How do some people manage to survive life threatening experiences while others don’t live to tell their story? By integrating the concepts of brain-based research, human physiology and psychology, one can draw conclusions about what it takes to survive adversity. These lessons can be applied to personal success while navigating the complexities and challenges of the college experience. This course combines classroom and field experiences (two overnight backcountry trips) to help participants understand how the concepts of leadership, community, conservation, and having a sense of place are integral to surviving a wilderness living and travel experience, and how these lessons directly relate to surviving and thriving in the college experience, and in life. Students will use a case study approach to analyze misadventures. This seminar is not designed to teach the primitive living skills associated with surviving in the wilderness. This FYS is required for students entering in the Outdoor Education and Leadership Training major.
Journaling: Writing in New Territory
“Laugh at yourself, but don’t ever aim your doubt at yourself. Be bold. When you embark for strange places, don’t leave any of yourself safely on shore. Have the nerve to go into unexplored territory,” advised Alan Alda. Every first year college student is in new territory, and the process of journaling is a journey of discovery. Through journal-writing, students will both explore their new surroundings as well as arrive at new places because of the mental mapping they embarked upon through this writing process. The daily writing assignments are designed for students to examine and experience their own unique world in ways that bring new insight into their lives and build connections through their examinations of culture, interest, ideology, and community. In addition to keeping their own journals, students will read excerpts of other diarists/journal-keepers’ work.

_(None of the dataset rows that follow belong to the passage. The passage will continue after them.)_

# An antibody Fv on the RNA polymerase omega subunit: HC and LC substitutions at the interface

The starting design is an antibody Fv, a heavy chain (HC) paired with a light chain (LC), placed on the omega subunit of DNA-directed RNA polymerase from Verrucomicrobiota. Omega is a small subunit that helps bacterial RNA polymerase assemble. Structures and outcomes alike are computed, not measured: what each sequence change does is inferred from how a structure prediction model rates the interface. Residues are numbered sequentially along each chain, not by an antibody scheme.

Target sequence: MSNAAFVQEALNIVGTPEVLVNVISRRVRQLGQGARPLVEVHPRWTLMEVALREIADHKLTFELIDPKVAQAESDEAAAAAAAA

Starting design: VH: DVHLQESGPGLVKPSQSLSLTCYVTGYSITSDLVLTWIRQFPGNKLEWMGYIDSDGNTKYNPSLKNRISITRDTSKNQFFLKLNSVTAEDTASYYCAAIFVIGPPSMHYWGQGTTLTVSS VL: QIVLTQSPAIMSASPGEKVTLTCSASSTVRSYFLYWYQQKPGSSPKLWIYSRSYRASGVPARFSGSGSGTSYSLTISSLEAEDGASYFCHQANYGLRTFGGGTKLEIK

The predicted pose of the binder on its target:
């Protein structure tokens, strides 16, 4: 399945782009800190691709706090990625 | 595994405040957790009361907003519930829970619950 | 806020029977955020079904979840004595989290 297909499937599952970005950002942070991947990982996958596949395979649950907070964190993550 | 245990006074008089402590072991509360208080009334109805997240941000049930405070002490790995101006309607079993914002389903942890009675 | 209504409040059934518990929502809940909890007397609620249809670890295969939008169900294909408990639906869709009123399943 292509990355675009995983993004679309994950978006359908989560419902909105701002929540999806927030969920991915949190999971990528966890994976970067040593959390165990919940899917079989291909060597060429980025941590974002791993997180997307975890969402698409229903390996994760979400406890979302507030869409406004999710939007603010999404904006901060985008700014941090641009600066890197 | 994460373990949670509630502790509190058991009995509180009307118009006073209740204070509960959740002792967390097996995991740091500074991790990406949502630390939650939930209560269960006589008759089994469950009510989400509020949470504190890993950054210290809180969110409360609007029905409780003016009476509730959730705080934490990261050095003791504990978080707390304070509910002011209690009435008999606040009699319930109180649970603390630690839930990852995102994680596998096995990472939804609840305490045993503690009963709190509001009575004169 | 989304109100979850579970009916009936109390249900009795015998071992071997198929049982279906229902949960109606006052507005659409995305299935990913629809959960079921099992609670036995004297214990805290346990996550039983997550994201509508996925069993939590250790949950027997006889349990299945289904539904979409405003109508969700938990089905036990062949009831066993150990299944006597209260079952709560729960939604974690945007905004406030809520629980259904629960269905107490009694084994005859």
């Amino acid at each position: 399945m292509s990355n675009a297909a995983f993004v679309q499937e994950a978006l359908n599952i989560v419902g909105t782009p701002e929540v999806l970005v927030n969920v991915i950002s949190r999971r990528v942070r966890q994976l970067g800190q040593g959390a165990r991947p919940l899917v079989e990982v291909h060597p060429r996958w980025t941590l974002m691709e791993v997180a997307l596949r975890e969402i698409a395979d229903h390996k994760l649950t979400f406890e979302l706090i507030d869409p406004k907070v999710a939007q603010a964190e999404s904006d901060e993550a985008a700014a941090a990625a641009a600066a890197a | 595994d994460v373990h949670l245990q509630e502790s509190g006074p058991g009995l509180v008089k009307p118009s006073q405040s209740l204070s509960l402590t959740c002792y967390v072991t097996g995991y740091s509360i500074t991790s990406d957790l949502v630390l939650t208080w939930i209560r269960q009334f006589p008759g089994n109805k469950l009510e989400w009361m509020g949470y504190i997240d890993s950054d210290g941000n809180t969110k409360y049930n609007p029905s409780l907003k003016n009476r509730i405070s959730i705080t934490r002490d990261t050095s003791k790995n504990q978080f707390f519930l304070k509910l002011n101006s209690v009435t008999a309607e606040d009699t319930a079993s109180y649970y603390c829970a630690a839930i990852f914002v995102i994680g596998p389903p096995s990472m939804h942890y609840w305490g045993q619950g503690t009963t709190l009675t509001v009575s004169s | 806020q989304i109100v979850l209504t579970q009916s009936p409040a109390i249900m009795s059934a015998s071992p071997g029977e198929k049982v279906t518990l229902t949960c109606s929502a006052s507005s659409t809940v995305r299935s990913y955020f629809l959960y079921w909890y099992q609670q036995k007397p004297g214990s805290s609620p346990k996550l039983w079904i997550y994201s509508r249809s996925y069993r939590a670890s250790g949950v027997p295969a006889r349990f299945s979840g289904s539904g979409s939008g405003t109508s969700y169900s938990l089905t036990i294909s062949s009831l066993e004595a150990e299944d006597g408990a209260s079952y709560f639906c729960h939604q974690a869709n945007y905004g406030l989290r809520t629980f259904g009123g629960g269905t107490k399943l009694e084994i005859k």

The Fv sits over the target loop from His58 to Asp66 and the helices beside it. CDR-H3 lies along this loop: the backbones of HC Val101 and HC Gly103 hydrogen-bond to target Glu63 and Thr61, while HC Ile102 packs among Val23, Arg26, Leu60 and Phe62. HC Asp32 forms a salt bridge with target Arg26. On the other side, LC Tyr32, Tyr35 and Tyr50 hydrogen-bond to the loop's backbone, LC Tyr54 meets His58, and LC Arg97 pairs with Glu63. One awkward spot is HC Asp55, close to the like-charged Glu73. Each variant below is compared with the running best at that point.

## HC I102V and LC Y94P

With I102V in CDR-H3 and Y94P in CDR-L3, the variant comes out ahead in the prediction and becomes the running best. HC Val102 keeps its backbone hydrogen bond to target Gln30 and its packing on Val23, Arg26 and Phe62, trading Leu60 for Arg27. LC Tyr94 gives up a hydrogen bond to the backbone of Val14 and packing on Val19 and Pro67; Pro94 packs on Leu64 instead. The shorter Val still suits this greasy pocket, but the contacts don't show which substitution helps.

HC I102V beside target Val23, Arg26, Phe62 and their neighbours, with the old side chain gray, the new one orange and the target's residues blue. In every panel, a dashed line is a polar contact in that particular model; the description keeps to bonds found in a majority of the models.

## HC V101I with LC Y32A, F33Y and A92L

Visual Display of Quantitative Reasoning – Beautiful Evidence
"The commonality between science and art is in trying to see profoundly - to develop strategies of seeing and showing." Edward Tufte
The course explores classical visual displays of quantitative information, and introduces the foundational skills to create them. We will examine how powerful displays can tell a vast story in a single image. Students will create visual displays of quantitative information in Microsoft Excel and the R statistical computing language. This course is a contemporary review of the classical work of the same name by Edward Tufte. The course is open to students in all majors.
A Call To Action
“What moves us beyond mere personal survival, beyond carving out a comfortable private existence, to broader, more enduring visions of a better world?” Paul Loeb
This course will address this question and will examine major movements of social action from the peace movement to the civil rights movement, and offer tools to “activate your citizenship”. Students will learn about social issues, social activists, local community organizations and initiatives, and discover ways to make change in a community. Through readings, a myriad of speakers, movies, concerts, theatrical performances, and other events outside of the traditional classroom environment, students will be exposed to local, national and international change agents working for peace, justice, and the health of the planet. In addition, students will be participating in a service learning project learn within in a community setting, for example, a river clean-up, serving at the Vermont Food Bank, or connecting with a local school. Students who choose this FYS will also be enrolled in Introduction to Psychology.